Die Antragsteller sind folglich unabhängig von der (späteren) gerichtlichen Entscheidung über die Rechtmäßigkeit der Ziffer 3 des angefochtenen Bescheids des Bundesamtes zur Ausreise verpflichtet. Folgen sie dieser Pflicht, verhalten sie sich also rechtstreu, können die Antragsteller zudem selbst dafür sorgen, dass das Einreise- und Aufenthaltsverbot gem. § 11 Abs. 1 AufenthG nicht eintritt. Denn dieses gilt nur im Falle einer Abschiebung.
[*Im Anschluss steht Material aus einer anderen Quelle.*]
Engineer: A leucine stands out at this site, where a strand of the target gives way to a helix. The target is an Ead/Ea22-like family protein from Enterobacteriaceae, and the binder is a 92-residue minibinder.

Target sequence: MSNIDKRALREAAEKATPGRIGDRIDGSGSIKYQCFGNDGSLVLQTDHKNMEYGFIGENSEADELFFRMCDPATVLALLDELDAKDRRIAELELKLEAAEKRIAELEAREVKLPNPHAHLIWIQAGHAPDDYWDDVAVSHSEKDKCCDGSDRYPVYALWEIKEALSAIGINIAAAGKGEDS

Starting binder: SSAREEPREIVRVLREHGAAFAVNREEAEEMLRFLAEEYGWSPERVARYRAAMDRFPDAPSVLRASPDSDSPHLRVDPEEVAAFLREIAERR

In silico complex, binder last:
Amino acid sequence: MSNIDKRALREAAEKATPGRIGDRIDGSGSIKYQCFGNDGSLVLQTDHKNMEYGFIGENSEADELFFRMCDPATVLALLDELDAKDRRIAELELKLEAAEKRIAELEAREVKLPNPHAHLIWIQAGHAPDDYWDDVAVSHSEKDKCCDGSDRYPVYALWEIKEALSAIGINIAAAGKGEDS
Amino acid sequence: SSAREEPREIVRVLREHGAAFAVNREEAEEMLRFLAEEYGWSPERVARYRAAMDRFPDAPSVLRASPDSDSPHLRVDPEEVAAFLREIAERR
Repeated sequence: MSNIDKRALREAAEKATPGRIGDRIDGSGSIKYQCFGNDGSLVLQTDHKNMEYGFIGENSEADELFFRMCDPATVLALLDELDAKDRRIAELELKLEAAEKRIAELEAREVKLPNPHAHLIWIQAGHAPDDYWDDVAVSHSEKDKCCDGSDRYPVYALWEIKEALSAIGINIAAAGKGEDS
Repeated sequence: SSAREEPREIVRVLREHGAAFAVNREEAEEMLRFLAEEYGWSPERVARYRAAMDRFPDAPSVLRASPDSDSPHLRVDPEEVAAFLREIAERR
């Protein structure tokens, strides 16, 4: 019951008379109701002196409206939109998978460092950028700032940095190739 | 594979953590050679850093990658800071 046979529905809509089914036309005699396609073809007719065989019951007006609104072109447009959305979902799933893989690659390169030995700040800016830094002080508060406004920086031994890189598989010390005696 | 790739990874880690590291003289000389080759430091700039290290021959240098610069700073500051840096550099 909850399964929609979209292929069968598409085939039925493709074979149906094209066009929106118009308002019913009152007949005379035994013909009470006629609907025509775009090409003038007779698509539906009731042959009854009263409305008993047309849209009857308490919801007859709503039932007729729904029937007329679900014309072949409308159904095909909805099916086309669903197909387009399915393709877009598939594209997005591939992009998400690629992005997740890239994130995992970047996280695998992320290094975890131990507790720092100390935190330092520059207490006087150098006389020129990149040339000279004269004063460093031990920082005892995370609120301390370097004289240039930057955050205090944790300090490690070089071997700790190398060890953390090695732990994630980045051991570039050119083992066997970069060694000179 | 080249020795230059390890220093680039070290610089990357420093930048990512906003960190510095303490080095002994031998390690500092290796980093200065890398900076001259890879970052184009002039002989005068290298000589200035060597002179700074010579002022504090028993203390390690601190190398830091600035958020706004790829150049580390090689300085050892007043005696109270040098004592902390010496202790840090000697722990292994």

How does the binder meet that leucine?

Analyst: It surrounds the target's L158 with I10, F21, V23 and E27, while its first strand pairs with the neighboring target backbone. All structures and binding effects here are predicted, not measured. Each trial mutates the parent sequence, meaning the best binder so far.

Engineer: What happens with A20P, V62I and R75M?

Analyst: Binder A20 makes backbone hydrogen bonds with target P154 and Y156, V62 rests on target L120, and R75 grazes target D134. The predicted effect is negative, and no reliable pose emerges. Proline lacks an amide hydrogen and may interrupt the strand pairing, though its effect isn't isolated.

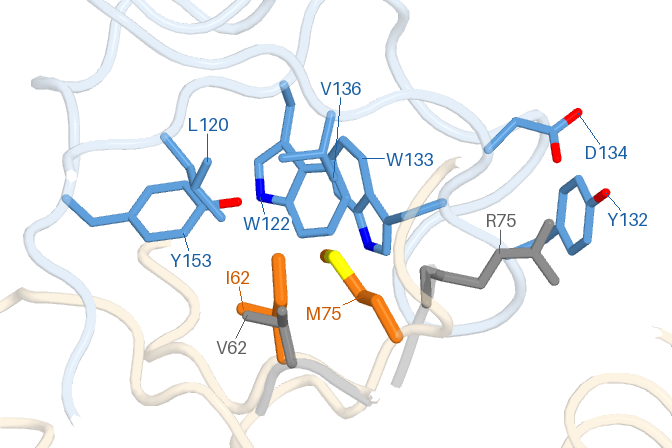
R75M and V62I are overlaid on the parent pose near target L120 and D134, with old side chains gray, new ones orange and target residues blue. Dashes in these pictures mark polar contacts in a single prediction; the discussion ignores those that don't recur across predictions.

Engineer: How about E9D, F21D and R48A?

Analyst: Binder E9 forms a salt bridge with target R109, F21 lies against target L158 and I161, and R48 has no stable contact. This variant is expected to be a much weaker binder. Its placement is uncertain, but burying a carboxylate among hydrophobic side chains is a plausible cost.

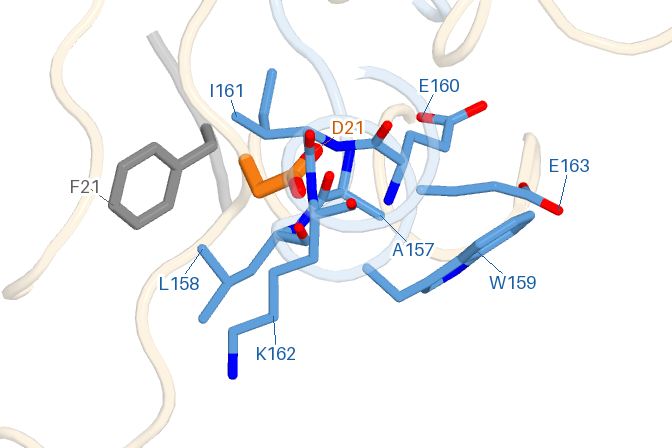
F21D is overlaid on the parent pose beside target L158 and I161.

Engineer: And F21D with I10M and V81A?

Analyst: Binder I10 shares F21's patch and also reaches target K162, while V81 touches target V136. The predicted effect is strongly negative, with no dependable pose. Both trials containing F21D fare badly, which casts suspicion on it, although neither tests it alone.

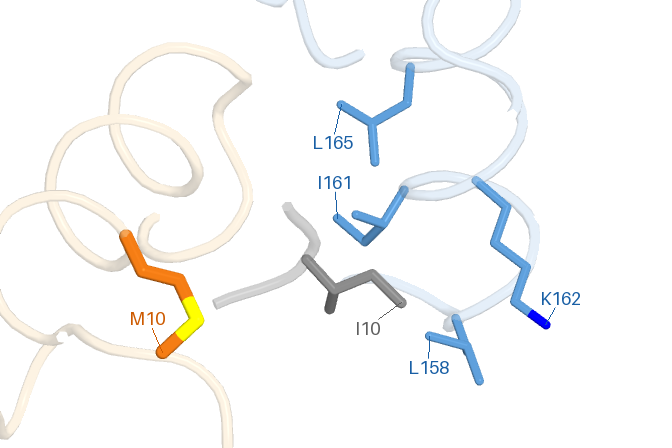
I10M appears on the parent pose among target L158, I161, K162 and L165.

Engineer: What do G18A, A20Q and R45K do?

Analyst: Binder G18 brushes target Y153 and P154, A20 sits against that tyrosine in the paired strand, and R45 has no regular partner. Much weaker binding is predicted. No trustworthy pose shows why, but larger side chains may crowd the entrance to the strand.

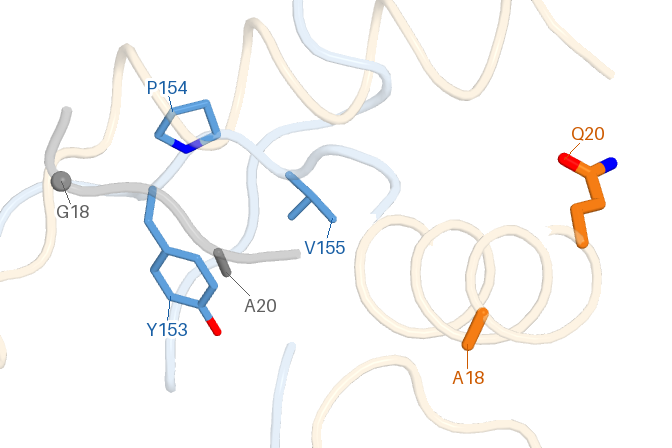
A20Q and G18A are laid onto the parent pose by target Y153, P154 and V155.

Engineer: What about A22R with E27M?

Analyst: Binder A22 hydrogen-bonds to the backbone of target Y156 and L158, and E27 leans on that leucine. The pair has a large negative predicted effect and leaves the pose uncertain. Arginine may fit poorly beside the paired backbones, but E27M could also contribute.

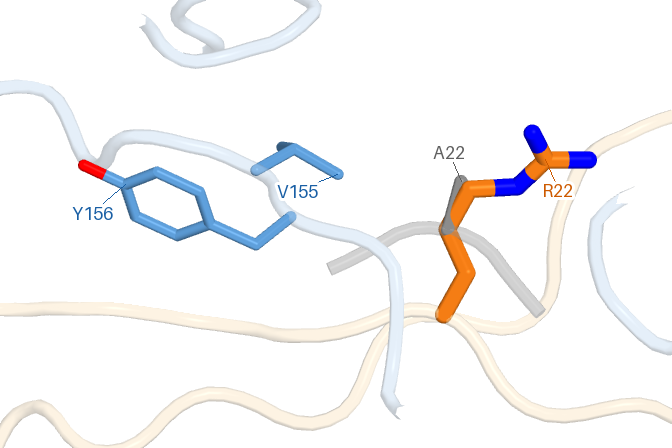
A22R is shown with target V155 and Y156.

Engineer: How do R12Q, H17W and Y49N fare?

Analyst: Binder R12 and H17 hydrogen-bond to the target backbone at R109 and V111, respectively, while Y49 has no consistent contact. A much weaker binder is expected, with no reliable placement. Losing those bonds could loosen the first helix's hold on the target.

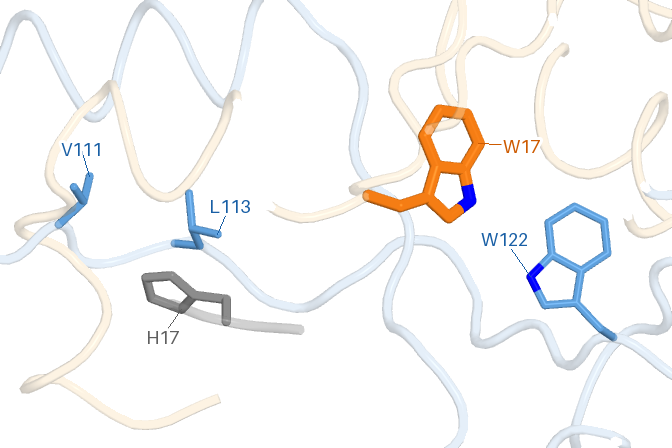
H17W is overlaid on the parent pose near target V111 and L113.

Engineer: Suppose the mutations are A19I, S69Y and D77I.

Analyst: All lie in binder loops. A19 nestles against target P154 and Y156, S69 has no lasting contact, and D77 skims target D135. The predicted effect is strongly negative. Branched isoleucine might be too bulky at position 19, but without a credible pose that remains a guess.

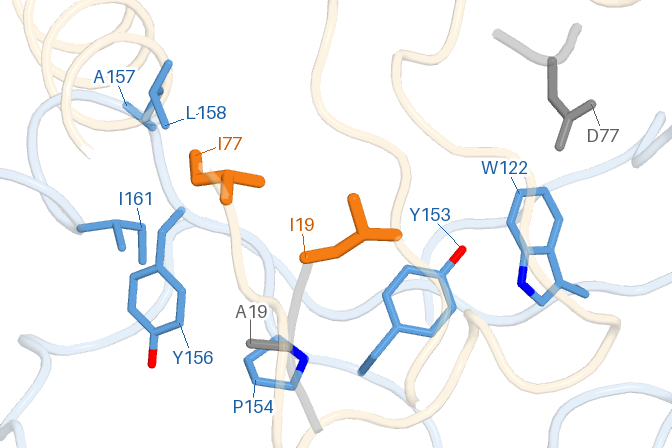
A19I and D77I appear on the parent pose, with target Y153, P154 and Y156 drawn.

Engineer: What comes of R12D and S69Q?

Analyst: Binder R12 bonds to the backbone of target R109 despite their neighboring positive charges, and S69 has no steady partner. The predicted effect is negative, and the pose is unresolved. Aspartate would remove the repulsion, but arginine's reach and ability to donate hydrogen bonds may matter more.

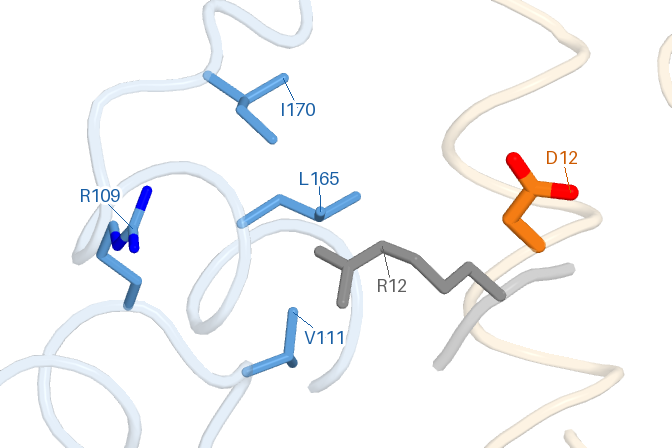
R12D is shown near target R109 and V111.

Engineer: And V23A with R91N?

Im Übrigen wird auf die Begründung des angefochtenen Bescheides des Bundesamtes Bezug genommen, § 77 Abs. 2 AsylG.
Die Kostenentscheidung beruht auf § 154 Abs. 1 VwGO.
Die Gerichtskostenfreiheit ergibt sich aus § 83 b AsylG.
Der Gegenstandswert ergibt sich aus § 30 Abs. 1 RVG.
Dieser Beschluss ist gemäß § 80 AsylG unanfechtbar.